Nor is it wonderful that these mighty agencies should have been at first poetically personified, and afterwards, when invested with forms, attributes, and individuality, worshipped as distinct gods.
It was only natural, too, that a varying supremacy and varying honours should have been accorded to each deified force- to the air, the rain, the storm, the sun, or fire-according to the special atmospheric influences to which particular localities were exposed, or according to the seasons of the year when the dominance of each was to be prayed for or deprecated.
This was the religion represented in the Vedas and the primitive creed of the Indo-Aryans about twelve or thirteen centuries before Christ. The first forces deified seem to have been those manifested in the sky and air.
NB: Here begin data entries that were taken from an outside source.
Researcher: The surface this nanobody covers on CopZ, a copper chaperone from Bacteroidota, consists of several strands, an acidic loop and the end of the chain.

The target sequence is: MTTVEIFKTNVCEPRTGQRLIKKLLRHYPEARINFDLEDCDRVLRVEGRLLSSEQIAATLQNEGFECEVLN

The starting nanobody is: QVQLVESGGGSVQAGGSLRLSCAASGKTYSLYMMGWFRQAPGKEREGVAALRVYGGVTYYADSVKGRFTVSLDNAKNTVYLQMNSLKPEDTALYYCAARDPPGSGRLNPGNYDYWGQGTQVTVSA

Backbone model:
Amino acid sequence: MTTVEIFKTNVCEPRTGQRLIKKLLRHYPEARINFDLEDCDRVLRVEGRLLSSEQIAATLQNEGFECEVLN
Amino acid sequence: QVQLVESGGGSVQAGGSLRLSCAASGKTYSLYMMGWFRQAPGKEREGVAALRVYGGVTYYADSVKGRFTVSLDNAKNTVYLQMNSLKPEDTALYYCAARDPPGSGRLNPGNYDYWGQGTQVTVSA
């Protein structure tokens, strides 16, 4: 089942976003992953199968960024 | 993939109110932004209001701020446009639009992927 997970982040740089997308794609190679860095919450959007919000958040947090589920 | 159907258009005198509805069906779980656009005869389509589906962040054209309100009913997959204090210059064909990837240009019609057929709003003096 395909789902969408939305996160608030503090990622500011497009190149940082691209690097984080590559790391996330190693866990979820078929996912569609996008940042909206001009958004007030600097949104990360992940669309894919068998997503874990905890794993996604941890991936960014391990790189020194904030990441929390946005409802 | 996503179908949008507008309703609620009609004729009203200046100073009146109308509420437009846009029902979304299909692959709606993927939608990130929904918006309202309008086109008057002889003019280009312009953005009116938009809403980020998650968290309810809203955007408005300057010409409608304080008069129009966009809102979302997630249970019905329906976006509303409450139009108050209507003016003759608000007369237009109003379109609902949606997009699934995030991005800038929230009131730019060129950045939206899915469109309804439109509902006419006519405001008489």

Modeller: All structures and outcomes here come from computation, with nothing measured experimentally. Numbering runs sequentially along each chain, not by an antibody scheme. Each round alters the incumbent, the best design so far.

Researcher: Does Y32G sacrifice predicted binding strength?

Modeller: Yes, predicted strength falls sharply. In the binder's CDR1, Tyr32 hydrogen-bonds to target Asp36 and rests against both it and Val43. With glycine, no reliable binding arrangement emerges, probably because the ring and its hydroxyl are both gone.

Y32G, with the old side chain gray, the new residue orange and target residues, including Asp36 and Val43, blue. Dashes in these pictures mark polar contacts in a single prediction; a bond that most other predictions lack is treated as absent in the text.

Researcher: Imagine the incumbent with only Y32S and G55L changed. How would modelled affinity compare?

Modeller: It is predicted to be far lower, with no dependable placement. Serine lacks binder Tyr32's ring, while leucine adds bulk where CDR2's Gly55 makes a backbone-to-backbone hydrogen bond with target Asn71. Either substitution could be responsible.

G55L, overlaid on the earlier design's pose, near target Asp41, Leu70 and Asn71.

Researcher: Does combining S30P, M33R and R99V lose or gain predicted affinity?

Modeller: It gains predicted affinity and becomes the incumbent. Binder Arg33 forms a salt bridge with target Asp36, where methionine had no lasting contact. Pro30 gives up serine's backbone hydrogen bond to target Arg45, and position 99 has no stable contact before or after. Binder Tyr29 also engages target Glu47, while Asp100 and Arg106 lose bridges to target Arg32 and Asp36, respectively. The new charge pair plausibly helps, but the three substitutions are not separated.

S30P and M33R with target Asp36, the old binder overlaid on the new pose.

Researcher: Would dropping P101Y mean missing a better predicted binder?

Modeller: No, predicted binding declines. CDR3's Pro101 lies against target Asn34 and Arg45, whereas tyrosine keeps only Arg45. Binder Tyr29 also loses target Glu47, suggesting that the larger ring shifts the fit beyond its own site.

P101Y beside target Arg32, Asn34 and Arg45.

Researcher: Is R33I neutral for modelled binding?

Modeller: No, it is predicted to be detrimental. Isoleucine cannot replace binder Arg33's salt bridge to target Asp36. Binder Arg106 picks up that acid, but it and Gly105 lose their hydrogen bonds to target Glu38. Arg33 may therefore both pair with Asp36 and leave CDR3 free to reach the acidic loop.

These were at first generalised under one rather vague personification, as was natural in the earliest attempts at giving shape to religious ideas.
For it may be observed that all religious systems, even the most polytheistic, have generally grown out of some undefined original belief in a divine power or powers controlling and regulating the universe.
And although innumerable gods and goddesses, gifted with a thousand shapes, now crowd the Hindu Pantheon, appealing to the instincts of the unthinking millions whose capacity for religious ideas is supposed to require the aid of external symbols, it is probable that there existed for the first Aryan worshippers a similar theistic creed; even as the thoughtful Hindu of the present day looks through the maze of his mythology of the philosophical background of one eternal self-existent Being, one universal Spirit, into whose unity all visible symbols are gathered, and in whose essence all entities are comprehended.